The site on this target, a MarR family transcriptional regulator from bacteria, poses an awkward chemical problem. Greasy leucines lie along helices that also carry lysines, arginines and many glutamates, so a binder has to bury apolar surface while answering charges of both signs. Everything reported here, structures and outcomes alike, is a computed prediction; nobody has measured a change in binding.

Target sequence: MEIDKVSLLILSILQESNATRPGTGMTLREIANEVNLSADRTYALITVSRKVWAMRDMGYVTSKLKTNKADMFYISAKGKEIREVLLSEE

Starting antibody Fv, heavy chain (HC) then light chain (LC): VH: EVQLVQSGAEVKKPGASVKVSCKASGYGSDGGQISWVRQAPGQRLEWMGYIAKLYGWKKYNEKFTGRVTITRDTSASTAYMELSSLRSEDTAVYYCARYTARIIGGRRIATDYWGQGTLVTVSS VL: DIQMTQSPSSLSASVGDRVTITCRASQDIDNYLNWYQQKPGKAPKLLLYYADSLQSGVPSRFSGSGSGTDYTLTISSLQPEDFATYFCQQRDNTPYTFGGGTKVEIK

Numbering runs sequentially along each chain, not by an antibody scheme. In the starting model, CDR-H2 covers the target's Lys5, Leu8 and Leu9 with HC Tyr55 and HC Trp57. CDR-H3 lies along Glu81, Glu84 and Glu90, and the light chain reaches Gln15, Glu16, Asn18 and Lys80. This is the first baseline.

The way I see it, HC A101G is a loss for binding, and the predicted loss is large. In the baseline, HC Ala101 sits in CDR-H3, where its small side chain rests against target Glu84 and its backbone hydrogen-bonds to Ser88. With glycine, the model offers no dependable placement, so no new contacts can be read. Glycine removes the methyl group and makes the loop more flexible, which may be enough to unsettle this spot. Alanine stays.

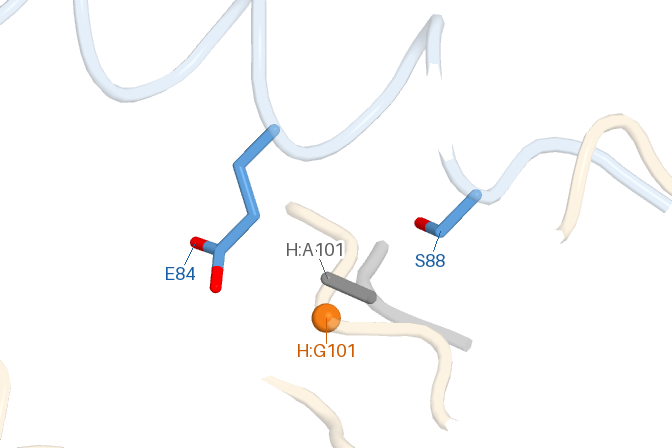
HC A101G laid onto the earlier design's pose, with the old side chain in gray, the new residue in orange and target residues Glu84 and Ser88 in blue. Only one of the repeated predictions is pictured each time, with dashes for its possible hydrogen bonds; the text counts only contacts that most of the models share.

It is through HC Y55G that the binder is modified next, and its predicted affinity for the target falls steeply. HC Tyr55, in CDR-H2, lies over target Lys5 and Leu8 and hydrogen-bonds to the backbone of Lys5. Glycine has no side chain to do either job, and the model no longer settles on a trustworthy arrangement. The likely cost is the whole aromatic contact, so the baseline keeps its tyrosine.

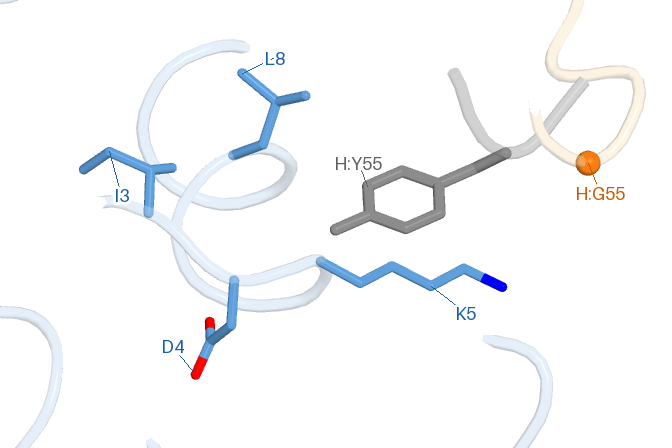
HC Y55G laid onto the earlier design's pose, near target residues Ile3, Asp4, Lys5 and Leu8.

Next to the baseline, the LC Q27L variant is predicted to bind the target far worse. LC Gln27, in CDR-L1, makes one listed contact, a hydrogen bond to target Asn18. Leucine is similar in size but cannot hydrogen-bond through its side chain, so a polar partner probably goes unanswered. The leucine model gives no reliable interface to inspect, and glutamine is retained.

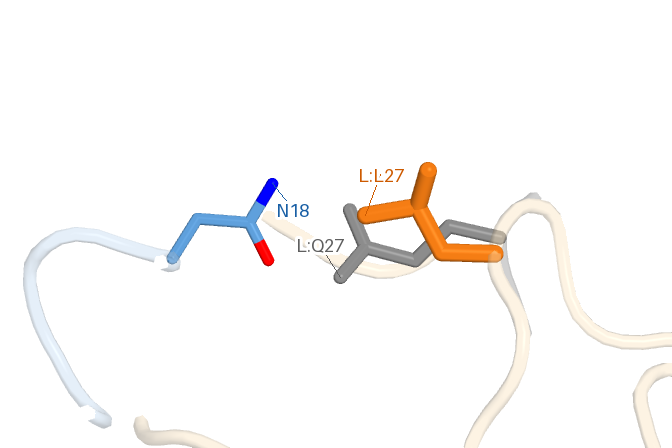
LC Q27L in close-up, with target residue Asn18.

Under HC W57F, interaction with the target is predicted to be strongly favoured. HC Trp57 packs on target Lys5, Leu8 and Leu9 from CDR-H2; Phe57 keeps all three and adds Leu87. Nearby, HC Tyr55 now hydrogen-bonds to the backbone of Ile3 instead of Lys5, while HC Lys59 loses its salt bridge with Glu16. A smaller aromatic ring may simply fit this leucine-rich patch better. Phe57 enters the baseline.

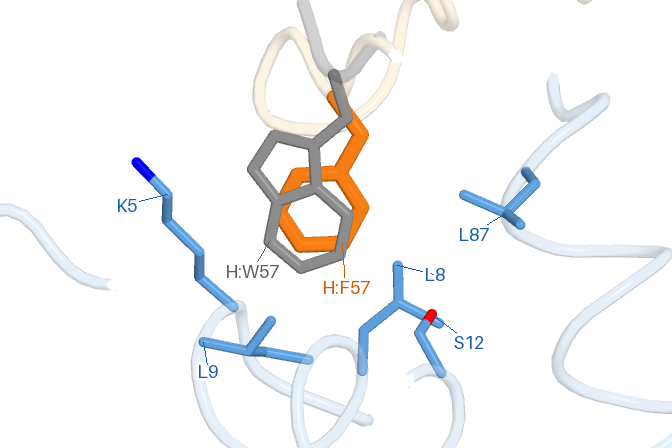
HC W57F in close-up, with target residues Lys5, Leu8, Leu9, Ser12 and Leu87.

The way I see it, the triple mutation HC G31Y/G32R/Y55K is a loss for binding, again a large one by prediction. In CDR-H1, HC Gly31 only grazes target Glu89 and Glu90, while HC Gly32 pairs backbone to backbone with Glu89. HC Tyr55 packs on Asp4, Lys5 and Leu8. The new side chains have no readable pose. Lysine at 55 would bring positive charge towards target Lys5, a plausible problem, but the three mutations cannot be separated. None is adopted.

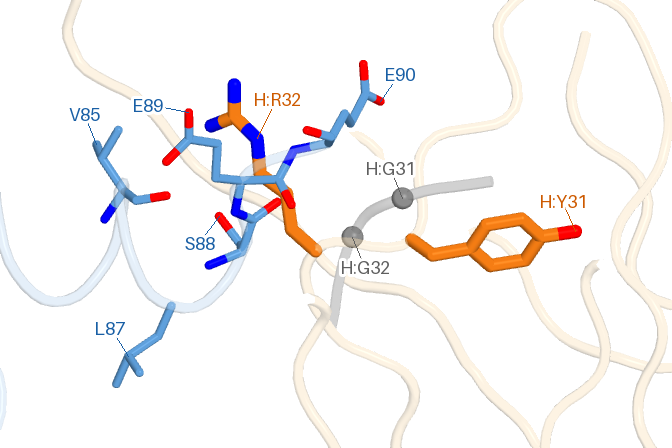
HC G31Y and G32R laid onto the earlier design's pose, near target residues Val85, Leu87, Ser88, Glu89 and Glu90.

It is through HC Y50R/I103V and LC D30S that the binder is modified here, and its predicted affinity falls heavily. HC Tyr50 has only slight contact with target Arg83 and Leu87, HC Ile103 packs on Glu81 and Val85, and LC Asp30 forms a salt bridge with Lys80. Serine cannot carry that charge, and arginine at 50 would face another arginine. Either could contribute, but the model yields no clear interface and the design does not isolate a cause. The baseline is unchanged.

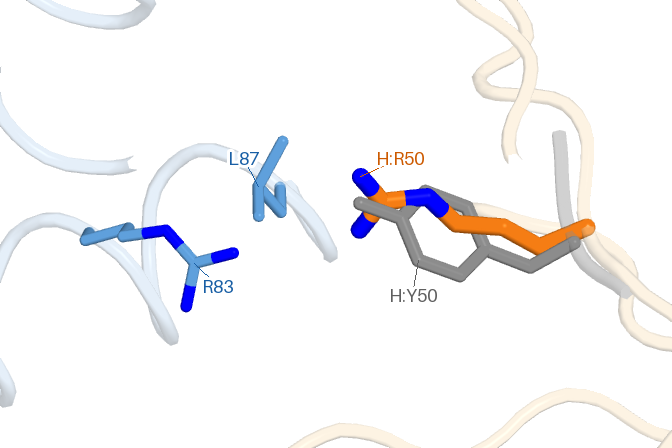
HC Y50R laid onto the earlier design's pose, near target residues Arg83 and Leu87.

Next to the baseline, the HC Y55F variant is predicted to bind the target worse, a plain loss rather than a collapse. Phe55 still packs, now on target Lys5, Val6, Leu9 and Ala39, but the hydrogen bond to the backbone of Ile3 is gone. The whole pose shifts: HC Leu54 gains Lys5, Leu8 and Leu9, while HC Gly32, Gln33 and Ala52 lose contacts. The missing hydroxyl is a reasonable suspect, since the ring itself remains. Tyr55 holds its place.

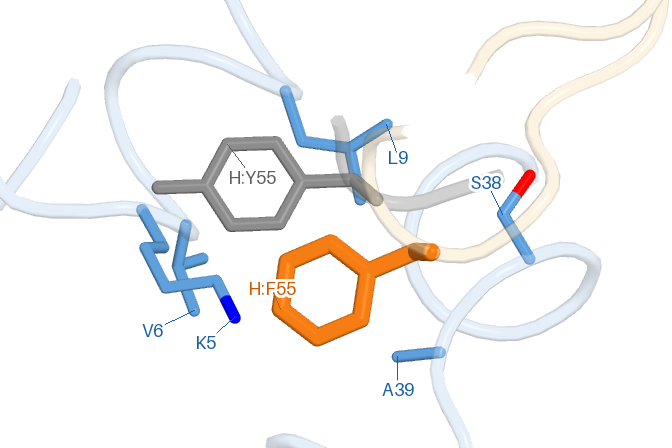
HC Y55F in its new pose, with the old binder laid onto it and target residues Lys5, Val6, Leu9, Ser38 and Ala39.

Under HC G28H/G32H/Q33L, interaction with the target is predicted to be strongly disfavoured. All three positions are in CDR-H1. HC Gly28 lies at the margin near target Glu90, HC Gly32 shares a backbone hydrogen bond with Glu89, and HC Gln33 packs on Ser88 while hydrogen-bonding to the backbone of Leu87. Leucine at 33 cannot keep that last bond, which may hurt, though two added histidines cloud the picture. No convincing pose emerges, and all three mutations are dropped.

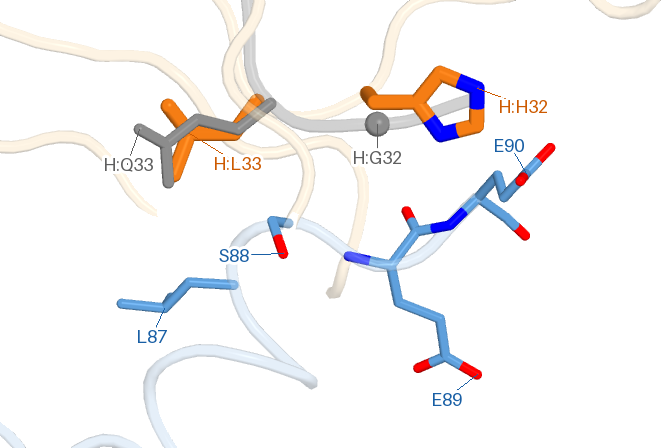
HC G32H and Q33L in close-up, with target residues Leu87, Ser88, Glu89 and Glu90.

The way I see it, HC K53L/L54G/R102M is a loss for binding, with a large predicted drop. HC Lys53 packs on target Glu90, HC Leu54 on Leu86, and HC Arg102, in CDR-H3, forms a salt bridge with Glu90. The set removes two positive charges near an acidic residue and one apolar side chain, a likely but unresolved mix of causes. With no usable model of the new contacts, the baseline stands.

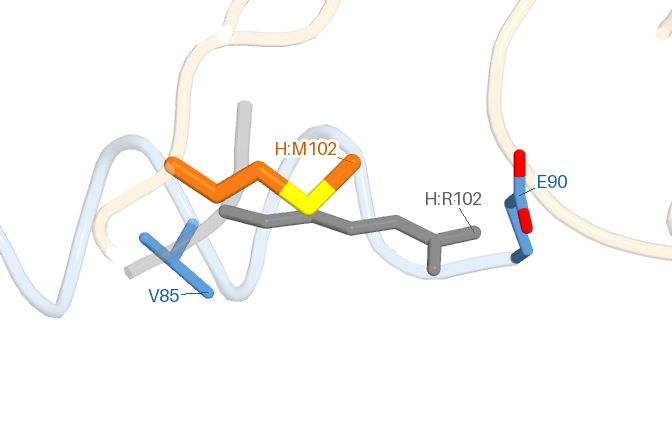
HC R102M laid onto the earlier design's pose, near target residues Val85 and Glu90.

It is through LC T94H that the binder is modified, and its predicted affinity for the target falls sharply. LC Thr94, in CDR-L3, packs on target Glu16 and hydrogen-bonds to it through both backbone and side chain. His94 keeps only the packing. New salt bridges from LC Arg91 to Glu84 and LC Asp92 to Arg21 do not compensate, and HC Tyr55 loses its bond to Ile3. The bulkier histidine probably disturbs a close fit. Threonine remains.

- The problem -
Please restate only the opening stretch of the records above: every line from the first through the one containing "Starting antibody Fv, heavy", exactly as written.

- Answer to the exercise -
The site on this target, a MarR family transcriptional regulator from bacteria, poses an awkward chemical problem. Greasy leucines lie along helices that also carry lysines, arginines and many glutamates, so a binder has to bury apolar surface while answering charges of both signs. Everything reported here, structures and outcomes alike, is a computed prediction; nobody has measured a change in binding.

Target sequence: MEIDKVSLLILSILQESNATRPGTGMTLREIANEVNLSADRTYALITVSRKVWAMRDMGYVTSKLKTNKADMFYISAKGKEIREVLLSEE

Starting antibody Fv, heavy chain (HC) then light chain (LC): VH: EVQLVQSGAEVKKPGASVKVSCKASGYGSDGGQISWVRQAPGQRLEWMGYIAKLYGWKKYNEKFTGRVTITRDTSASTAYMELSSLRSEDTAVYYCARYTARIIGGRRIATDYWGQGTLVTVSS VL: DIQMTQSPSSLSASVGDRVTITCRASQDIDNYLNWYQQKPGKAPKLLLYYADSLQSGVPSRFSGSGSGTDYTLTISSLQPEDFATYFCQQRDNTPYTFGGGTKVEIK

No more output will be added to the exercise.